The next step will be testing this model on brain data collected while participants perform this task in an MRI scanner. Gheza and Kool believe this will help them pin down what specifically is happening in people’s brains while they encounter and overcome multiple sources of distraction.
Funding:
This work was financially supported by a Multi-University Research Initiative grant (ONR/DoD N00014-23-1-2792) to Kool and by a McDonnell Center for Systems Neuroscience grant to Gheza.
About this attention and neuroscience research news
Author: Leah Shaffer
Source: WUSTL
Contact: Leah Shaffer – WUSTL
Image: The image is credited to Neuroscience News
Original Research: Closed access.
“Distractor-specific control adaptation in multidimensional environments” by Wouter Kool et al. Nature Human Behavior
Abstract
Distractor-specific control adaptation in multidimensional environments
Goal-directed behaviour requires humans to constantly manage and switch between multiple, independent and conflicting sources of information.
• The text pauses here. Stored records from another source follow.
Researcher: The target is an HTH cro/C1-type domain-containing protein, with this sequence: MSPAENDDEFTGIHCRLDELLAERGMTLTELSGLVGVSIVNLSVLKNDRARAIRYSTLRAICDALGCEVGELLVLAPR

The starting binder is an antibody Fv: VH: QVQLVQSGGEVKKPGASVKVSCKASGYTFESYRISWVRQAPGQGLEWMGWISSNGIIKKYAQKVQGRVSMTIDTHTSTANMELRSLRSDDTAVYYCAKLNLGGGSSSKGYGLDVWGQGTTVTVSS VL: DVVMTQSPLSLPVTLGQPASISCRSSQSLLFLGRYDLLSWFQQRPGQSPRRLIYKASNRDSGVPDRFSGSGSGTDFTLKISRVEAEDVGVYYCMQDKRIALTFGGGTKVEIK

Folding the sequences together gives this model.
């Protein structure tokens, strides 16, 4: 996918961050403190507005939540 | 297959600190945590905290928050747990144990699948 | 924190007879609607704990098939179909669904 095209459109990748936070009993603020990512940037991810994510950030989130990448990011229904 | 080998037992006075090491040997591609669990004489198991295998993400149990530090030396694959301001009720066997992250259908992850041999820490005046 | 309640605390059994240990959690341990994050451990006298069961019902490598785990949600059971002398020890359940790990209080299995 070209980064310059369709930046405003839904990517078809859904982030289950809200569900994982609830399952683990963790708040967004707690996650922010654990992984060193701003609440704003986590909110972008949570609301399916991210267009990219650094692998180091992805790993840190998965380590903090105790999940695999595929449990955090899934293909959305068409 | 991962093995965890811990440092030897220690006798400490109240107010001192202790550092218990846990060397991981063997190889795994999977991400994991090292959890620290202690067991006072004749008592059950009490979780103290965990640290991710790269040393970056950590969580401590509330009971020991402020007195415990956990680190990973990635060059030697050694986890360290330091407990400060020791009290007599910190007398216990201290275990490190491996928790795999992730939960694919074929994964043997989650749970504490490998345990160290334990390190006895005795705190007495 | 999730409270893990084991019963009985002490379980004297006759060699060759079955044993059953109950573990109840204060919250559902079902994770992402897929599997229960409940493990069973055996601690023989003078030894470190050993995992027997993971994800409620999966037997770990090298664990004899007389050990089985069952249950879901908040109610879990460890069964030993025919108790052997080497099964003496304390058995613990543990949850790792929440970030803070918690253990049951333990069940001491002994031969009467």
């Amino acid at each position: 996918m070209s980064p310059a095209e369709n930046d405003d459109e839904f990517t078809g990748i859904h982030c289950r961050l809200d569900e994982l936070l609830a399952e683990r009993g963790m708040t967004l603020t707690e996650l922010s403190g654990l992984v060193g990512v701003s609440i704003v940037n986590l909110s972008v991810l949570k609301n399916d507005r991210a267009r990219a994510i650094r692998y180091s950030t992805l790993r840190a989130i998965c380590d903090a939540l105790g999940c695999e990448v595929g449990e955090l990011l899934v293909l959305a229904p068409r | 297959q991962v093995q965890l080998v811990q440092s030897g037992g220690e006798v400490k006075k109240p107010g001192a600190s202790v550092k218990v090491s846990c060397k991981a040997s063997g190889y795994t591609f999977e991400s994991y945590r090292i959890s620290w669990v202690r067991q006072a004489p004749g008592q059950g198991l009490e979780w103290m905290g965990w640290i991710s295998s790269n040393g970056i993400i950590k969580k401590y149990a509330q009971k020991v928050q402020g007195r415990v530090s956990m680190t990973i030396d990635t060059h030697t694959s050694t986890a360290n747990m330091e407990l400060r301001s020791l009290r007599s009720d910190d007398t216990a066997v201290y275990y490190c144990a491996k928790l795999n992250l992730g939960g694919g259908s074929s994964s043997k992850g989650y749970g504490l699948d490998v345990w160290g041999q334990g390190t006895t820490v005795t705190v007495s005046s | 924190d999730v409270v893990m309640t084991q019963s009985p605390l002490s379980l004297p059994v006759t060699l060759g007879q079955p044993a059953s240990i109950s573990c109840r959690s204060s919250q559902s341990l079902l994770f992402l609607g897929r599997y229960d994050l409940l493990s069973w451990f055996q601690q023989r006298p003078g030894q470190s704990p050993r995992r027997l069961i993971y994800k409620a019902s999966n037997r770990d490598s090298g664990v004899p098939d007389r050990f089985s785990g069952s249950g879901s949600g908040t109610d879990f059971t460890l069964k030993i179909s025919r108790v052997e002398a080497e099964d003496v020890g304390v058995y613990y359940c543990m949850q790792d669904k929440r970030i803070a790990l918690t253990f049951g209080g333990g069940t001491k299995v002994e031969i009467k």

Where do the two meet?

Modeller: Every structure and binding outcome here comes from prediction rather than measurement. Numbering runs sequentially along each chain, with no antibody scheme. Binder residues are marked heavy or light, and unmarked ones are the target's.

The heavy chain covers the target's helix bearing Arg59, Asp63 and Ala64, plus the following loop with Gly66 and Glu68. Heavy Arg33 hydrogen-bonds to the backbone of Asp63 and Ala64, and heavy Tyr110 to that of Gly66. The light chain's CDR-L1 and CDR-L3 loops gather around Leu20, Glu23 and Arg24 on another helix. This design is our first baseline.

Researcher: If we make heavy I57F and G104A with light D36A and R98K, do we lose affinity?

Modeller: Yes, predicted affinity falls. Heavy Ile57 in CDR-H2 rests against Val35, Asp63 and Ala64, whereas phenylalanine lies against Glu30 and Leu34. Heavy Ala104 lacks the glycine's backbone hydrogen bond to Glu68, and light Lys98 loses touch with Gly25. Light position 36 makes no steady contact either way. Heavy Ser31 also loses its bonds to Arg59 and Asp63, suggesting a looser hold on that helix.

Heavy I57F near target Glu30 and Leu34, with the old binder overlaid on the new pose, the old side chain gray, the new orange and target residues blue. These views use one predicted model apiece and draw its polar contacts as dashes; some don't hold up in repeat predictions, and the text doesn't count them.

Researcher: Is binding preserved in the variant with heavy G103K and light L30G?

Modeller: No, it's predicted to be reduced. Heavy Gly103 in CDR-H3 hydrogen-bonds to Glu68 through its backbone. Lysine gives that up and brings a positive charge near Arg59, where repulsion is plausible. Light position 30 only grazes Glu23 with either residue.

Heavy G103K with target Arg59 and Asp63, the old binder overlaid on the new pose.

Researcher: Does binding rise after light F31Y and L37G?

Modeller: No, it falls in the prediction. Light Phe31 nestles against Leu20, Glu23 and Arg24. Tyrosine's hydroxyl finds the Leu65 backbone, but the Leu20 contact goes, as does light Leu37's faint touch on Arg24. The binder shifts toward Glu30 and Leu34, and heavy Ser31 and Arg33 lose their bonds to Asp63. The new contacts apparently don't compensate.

Conventional cognitive control tasks, however, only feature one task and one source of distraction. Therefore, it is unclear how control is allocated in multidimensional environments.
To address this question, we developed a multidimensional task-set interference paradigm, in which people need to manage distraction from three independent dimensions.
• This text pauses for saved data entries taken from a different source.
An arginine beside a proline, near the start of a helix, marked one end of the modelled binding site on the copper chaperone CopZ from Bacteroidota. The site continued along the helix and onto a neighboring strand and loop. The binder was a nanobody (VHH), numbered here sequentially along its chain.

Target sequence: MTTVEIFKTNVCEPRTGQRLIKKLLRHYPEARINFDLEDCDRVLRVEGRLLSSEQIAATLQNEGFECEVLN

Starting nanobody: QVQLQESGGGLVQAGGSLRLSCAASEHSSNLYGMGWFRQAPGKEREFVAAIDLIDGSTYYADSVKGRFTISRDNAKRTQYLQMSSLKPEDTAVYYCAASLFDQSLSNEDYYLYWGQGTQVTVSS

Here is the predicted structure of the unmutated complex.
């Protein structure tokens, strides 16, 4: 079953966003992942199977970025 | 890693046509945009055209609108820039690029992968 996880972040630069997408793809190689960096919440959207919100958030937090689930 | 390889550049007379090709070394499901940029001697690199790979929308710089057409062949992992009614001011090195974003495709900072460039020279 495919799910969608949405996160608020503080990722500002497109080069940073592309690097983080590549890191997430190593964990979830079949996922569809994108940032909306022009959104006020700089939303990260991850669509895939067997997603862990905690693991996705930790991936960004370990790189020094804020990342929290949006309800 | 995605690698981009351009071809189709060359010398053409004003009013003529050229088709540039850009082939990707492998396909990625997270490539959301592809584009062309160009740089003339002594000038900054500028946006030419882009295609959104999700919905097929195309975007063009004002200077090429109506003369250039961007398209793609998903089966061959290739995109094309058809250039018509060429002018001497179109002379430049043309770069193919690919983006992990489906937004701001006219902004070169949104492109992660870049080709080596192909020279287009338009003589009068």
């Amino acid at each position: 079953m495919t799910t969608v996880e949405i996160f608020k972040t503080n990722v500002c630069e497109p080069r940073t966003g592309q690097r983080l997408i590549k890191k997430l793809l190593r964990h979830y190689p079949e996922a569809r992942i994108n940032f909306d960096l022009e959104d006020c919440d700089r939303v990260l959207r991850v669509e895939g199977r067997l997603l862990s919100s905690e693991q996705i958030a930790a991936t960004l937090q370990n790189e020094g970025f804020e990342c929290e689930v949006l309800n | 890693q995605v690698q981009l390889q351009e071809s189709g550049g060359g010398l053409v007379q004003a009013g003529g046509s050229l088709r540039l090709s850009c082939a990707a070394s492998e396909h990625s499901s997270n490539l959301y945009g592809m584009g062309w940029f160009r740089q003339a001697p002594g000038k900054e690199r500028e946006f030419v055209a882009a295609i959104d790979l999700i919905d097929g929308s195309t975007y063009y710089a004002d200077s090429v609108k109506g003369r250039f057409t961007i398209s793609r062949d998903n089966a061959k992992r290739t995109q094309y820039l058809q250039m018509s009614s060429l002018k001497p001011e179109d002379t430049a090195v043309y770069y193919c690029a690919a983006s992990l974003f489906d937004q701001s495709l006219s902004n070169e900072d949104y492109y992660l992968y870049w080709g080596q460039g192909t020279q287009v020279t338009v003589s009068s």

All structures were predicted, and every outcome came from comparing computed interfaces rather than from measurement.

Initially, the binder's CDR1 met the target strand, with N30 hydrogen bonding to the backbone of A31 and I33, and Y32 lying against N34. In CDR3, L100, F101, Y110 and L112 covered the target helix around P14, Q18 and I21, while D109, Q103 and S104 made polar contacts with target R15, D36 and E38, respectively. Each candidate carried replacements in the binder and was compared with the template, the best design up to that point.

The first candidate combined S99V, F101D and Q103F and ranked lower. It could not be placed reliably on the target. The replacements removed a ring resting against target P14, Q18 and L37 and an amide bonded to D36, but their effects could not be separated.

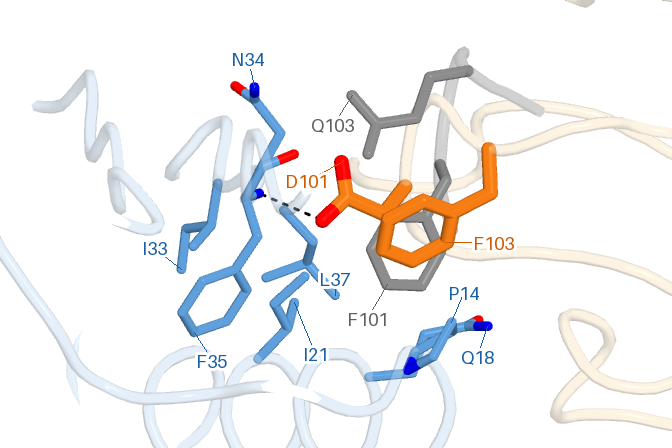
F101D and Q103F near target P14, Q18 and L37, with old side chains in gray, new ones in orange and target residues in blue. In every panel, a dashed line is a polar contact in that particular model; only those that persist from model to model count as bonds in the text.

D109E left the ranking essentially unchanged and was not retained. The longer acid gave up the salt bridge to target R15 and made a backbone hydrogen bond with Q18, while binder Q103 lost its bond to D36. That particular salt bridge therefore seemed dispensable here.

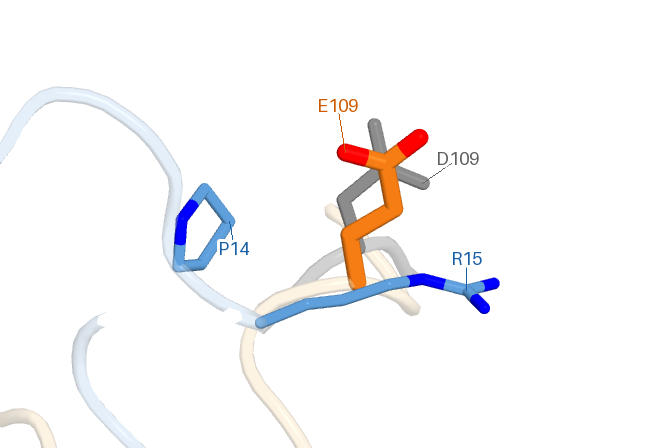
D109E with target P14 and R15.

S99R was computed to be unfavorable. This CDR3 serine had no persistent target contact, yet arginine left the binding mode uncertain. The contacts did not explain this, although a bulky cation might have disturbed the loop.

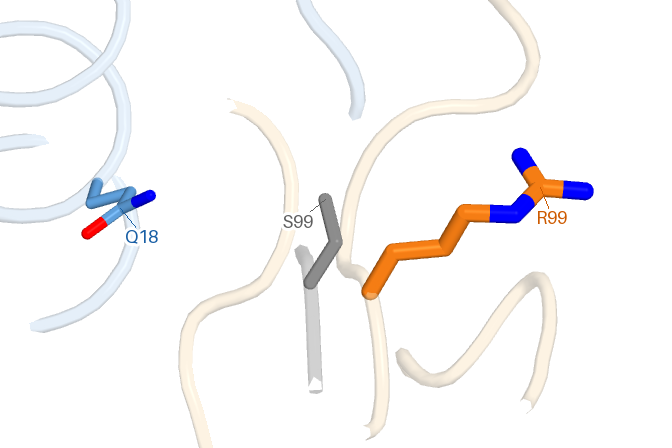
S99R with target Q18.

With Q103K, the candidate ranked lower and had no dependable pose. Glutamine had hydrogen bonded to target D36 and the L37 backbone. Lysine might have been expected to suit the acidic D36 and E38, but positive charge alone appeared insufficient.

We use this task to test whether people adapt to previous conflict by enhancing task-relevant information or suppressing task-irrelevant information. Three experiments provided strong evidence for the latter hypothesis.
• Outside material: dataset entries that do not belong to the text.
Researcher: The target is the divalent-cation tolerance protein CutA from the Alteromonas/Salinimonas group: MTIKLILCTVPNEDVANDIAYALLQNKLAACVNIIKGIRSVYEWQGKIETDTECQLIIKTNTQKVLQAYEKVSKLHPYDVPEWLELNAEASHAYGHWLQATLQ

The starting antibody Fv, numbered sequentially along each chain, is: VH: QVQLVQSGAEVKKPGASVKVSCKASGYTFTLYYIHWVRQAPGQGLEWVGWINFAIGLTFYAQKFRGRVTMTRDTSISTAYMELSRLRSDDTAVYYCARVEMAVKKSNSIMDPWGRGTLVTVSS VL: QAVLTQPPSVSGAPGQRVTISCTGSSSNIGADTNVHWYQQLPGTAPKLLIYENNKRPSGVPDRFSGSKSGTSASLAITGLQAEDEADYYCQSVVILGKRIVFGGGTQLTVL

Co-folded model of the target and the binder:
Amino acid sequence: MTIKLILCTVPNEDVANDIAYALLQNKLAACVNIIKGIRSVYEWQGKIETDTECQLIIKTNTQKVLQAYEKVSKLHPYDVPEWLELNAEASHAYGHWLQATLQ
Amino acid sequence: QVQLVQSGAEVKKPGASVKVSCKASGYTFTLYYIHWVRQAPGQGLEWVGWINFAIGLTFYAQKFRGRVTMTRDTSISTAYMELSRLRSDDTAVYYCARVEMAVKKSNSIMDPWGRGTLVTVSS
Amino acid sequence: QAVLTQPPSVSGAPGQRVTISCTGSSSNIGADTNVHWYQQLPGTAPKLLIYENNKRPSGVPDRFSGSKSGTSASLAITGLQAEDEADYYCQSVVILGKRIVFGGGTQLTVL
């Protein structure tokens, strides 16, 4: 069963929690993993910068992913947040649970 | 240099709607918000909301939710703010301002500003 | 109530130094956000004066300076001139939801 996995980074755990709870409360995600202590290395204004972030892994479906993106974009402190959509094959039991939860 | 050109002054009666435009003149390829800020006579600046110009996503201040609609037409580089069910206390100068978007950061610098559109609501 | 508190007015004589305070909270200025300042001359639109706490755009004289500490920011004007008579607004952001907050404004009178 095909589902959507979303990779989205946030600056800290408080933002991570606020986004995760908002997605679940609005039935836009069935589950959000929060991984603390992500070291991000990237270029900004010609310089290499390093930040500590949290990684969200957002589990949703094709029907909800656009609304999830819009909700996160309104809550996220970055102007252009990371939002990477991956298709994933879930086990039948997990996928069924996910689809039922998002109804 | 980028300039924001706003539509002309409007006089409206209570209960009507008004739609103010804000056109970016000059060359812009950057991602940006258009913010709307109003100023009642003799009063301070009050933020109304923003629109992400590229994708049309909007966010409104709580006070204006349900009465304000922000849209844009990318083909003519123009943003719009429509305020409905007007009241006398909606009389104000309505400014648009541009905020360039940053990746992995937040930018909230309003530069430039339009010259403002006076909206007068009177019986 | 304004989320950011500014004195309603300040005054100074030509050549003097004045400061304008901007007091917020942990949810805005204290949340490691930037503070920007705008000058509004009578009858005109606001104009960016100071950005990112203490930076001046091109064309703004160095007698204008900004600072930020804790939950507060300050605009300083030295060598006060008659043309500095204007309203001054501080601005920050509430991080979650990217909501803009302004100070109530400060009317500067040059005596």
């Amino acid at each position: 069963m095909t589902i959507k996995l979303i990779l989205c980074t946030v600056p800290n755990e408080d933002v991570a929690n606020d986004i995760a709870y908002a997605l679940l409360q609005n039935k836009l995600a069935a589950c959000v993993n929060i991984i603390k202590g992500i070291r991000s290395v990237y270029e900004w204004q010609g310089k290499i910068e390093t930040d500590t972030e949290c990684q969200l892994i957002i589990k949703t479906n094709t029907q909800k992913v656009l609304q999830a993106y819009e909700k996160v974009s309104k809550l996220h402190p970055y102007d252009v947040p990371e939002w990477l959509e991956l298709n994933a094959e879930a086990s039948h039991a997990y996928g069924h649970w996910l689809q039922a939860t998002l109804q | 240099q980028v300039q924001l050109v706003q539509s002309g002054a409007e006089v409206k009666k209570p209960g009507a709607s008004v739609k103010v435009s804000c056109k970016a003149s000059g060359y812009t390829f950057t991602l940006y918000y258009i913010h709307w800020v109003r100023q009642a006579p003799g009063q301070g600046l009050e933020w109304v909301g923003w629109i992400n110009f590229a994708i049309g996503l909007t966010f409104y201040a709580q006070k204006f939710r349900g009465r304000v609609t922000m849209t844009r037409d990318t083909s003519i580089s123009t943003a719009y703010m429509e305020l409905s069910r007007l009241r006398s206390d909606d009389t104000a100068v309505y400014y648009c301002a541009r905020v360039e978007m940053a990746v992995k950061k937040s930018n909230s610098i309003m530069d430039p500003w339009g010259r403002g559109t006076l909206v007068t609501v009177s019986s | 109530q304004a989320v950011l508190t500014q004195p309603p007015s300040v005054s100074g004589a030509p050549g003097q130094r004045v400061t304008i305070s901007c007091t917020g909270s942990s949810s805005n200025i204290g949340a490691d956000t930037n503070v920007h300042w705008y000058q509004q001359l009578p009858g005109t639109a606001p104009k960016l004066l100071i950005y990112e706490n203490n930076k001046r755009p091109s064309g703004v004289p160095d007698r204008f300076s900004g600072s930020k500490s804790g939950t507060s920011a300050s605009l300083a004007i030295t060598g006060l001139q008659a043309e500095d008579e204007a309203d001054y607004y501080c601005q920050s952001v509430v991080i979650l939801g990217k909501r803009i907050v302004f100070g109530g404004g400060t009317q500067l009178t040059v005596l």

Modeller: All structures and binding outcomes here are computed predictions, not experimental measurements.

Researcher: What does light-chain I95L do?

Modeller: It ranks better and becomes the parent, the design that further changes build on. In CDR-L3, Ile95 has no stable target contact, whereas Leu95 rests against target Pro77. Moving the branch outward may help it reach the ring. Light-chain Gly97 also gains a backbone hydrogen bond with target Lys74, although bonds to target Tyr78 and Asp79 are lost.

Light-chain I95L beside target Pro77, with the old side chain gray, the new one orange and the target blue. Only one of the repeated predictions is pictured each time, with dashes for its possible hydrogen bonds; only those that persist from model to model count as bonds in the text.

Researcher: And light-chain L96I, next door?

Moreover, control adaptation was highly dimension specific. Conflict from a given dimension only affected processing of that same dimension on subsequent trials, with no evidence for generalization.
A new neural network model shows that our results can only be simulated when including multiple independent conflict-detector units.
Our results call for an update to classic models of cognitive control and their neurocomputational underpinnings.